Nel frattempo l’amministrazione americana cerca di destreggiarsi su un difficile terreno che vede il tentativo di distensione dei rapporti anche commerciale con la Cina, il non penalizzare oltremodo le aziende americane che forniscono componentistica alle tech di Pechino e la volontà di non cedere sul terreno della sicurezza nazionale, che sul fronte 5G viene ritenuta prioritaria anche per quanto concerne le reti che saranno implementate da partner e alleati con i quali lo scambio informativo è particolarmente importante.
Per discutere di questo, i manager della grandi aziende tecnologiche americane – Google, Intel e Qualcomm – saranno ricevuti nelle
prossime ore alla Casa Bianca dal segretario al Tesoro Steven Mnuchin e dal consigliere economico di Donald Trump, Larry Kudlow, che con il segretario al Commercio Wilbur Ross segue il dossier e che ha già detto che in ogni caso Huawei resterà a lungo nella ‘entity list’ del Dipartimento del Commercio.
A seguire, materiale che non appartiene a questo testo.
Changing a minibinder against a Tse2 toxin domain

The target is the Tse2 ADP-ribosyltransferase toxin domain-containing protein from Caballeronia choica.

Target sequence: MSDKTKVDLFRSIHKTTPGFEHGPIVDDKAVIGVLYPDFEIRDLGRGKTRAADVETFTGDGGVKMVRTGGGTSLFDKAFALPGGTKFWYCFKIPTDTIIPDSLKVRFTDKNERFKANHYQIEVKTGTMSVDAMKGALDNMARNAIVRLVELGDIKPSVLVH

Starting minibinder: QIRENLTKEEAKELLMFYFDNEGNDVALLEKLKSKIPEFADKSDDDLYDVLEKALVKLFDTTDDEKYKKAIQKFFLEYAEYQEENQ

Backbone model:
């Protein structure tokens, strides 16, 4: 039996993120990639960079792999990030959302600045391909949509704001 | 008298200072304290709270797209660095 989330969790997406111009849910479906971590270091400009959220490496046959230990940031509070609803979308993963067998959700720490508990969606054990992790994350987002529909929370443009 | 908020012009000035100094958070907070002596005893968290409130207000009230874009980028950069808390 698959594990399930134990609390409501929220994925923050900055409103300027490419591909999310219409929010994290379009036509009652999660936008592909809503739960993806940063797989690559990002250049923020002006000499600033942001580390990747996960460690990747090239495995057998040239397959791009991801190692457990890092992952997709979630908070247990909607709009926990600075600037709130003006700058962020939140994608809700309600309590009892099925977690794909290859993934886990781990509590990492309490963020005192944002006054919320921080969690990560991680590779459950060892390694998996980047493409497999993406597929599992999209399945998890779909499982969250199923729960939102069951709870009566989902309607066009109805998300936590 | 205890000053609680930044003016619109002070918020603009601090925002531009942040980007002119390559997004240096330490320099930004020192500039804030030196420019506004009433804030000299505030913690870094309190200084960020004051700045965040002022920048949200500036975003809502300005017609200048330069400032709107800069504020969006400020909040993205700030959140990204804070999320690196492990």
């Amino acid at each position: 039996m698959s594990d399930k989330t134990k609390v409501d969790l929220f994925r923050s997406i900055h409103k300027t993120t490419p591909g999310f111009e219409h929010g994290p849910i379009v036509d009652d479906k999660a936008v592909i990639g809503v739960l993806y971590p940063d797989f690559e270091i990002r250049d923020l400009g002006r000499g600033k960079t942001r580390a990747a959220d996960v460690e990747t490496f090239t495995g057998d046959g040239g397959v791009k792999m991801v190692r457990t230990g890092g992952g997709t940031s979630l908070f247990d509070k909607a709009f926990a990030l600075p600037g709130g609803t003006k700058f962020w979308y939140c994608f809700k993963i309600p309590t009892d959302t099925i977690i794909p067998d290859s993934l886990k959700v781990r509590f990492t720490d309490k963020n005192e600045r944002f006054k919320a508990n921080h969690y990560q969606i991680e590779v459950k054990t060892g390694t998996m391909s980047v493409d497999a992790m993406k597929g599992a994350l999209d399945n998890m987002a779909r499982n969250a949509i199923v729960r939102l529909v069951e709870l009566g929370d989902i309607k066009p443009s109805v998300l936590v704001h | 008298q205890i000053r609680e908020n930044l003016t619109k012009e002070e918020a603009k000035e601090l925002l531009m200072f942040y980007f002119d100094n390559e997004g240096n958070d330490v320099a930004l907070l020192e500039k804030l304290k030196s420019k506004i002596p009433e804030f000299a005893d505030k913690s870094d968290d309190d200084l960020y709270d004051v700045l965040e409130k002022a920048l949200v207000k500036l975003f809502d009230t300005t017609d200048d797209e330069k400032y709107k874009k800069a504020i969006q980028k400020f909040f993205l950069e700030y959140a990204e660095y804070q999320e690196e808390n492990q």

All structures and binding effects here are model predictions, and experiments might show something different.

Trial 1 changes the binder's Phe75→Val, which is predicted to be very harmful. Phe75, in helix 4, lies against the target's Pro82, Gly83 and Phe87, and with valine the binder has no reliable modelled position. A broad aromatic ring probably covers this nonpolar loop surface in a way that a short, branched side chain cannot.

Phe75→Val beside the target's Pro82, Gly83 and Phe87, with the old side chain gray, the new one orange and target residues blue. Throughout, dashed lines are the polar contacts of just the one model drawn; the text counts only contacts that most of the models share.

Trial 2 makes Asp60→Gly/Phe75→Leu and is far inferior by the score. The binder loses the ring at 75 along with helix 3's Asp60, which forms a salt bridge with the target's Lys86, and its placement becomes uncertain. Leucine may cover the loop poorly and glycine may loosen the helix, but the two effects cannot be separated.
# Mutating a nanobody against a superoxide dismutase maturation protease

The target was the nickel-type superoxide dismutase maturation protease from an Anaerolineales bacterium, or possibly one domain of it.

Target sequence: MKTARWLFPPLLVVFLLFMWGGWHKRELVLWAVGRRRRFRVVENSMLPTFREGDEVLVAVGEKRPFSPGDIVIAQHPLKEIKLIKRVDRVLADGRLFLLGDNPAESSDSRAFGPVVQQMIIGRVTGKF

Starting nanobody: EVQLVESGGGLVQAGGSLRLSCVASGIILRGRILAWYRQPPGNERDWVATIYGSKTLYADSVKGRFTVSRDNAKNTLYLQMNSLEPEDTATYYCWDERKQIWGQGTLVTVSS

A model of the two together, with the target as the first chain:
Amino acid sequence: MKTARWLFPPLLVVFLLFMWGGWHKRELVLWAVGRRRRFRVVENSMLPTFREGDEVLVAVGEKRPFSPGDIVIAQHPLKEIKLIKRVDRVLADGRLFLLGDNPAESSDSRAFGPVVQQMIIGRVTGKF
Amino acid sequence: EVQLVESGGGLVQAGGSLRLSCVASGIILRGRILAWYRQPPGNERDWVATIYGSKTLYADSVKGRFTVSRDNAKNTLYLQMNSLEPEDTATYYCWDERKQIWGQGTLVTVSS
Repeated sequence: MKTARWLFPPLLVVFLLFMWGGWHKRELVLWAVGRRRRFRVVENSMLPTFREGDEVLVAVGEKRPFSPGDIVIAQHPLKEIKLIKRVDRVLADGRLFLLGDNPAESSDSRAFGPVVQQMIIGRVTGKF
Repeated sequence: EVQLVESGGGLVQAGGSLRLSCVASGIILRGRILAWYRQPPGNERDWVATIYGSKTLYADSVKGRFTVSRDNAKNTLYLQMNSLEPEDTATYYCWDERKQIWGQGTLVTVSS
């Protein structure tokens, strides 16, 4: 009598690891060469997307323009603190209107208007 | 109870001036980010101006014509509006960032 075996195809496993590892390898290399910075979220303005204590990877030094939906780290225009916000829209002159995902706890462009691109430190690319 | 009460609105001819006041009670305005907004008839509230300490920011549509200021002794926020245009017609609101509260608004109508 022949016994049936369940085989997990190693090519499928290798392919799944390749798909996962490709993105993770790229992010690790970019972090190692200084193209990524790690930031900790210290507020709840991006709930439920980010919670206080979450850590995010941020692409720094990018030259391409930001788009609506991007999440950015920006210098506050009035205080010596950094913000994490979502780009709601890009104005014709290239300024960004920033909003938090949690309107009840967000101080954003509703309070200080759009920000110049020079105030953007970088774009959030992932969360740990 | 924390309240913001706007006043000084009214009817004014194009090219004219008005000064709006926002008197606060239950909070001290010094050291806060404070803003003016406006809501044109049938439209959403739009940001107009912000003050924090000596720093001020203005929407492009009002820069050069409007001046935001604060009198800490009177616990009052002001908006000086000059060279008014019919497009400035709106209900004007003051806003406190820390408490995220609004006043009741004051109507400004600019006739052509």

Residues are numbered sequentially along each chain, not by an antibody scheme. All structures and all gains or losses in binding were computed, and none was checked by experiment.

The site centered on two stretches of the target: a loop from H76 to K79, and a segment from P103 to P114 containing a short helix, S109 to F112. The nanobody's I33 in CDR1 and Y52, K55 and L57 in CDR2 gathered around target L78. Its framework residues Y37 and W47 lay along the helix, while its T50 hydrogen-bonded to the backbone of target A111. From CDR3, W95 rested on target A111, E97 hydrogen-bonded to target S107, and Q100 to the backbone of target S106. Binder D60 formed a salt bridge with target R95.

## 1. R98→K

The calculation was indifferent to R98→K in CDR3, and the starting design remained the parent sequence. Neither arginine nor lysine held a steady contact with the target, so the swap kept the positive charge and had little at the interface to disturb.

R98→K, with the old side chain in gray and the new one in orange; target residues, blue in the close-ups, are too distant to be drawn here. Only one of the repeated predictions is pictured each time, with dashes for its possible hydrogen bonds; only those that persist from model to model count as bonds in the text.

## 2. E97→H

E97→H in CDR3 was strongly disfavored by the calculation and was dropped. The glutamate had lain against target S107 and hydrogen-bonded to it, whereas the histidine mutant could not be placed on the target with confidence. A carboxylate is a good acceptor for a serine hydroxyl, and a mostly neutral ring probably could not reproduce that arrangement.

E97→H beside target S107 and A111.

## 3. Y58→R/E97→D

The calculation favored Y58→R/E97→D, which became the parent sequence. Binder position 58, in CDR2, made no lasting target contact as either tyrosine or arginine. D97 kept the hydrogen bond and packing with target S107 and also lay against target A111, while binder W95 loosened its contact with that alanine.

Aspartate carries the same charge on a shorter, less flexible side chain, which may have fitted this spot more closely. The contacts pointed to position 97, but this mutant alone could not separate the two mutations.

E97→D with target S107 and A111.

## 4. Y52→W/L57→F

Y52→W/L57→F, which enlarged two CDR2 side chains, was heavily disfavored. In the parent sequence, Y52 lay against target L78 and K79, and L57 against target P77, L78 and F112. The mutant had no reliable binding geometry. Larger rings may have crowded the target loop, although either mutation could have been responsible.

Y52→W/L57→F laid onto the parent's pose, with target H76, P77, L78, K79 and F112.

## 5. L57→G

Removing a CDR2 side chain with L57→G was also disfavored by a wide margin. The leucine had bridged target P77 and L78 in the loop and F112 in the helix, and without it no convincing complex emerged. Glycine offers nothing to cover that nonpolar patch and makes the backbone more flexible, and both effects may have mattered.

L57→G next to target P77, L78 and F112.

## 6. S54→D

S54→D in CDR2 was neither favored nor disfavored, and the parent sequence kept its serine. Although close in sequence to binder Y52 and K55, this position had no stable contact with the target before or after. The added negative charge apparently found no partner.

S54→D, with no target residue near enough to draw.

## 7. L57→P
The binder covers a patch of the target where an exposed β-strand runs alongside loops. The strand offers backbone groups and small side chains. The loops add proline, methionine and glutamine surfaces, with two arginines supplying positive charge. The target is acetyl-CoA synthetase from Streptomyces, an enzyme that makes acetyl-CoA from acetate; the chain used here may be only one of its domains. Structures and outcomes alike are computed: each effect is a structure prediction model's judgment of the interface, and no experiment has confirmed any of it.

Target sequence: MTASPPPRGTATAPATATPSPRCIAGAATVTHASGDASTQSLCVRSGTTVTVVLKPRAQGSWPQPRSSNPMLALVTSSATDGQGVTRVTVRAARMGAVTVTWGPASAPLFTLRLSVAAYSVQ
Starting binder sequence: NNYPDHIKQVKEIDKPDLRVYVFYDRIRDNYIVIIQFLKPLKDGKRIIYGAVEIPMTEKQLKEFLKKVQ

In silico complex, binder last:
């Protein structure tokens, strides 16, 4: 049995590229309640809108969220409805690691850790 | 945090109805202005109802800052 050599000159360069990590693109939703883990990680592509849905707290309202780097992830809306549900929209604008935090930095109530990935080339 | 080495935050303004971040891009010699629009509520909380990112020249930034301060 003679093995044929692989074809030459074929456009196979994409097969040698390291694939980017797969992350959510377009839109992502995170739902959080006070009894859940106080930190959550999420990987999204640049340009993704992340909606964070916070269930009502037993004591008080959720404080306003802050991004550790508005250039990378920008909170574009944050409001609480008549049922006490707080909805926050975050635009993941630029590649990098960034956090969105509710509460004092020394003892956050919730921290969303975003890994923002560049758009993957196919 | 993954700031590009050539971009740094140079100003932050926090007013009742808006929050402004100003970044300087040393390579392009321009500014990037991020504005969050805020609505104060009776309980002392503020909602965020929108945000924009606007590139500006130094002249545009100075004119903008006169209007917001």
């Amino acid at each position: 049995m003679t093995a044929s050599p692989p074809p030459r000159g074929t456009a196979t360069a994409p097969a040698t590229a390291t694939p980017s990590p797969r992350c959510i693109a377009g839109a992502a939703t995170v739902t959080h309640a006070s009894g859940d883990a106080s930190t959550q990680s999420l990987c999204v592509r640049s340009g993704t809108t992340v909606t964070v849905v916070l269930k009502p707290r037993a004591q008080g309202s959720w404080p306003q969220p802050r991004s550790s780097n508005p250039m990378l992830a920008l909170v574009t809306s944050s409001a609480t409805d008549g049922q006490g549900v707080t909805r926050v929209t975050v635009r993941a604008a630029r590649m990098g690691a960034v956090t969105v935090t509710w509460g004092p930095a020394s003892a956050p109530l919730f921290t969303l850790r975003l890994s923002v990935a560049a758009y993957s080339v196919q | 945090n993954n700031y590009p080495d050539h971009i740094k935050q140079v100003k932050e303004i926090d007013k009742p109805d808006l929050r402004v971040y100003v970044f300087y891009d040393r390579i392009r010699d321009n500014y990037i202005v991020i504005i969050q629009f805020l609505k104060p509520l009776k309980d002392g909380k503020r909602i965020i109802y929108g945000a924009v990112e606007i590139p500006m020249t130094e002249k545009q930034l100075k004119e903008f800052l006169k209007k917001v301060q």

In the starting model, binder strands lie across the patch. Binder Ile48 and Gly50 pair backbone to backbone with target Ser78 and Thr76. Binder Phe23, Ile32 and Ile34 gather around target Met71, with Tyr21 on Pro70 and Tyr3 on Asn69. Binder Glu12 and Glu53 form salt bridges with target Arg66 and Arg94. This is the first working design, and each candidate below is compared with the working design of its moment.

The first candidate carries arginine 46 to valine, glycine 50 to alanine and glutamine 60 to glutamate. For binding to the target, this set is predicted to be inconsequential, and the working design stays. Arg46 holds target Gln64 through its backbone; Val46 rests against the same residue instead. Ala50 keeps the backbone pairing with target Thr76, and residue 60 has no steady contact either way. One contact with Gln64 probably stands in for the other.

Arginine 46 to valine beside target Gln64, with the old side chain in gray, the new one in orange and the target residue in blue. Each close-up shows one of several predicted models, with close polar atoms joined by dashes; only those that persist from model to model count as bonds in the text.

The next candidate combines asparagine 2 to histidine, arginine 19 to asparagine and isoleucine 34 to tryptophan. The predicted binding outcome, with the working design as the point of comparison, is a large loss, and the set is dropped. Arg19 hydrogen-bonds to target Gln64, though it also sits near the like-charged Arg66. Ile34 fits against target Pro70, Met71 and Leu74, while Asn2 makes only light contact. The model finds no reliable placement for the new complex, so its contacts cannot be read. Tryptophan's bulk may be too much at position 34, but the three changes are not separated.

Le imprese americane puntano a ottenere esenzioni (in parte già promesse da Washington), ma non è ancora chiaro quali saranno i parametri per ottenerle e le licenze necessarie.

LA PRESSIONE DEL CONGRESSO

Su un altro fronte, quello politico, il Congresso punta a ottenere il controllo della questione. Nonostante le rassicurazioni governative, molti deputati e senatori americani non sono tuttavia d’accordo con la posizione assunta dall’amministrazione, e hanno deciso di agire con una proposta di legge che aumenta i poteri del Parlamento su questo argomento. Il “Defending America’s 5g Future Act”, che nasce proprio dal timore di un’eccessiva distensione, è stato appena presentato al Senato sia da repubblicani come Tom Cotton, Marco Rubio e Mitt Romney, sia da altrettanti democratici Chris Van Hollen, Mark Warner e Richard Blumenthal.
La legislazione proposta da Capitol Hill mira ad impedire in ogni modo la rimozione della telco dalla black list commerciale senza l’approvazione della Camera e del Senato, e a consentire al Congresso di bloccare eventualmente la concessione delle deroghe.
Il tutto in vista dei nuovi sviluppi attesi ad ottobre, quando il Dipartimento del commercio americano emetterà la “interim final rule”, ovvero una decisione finale sull’operatività delle aziende inserite nella lista nera, la quale attuerà ufficialmente l’ordine esecutivo. Nel frattempo la tensione resta alta.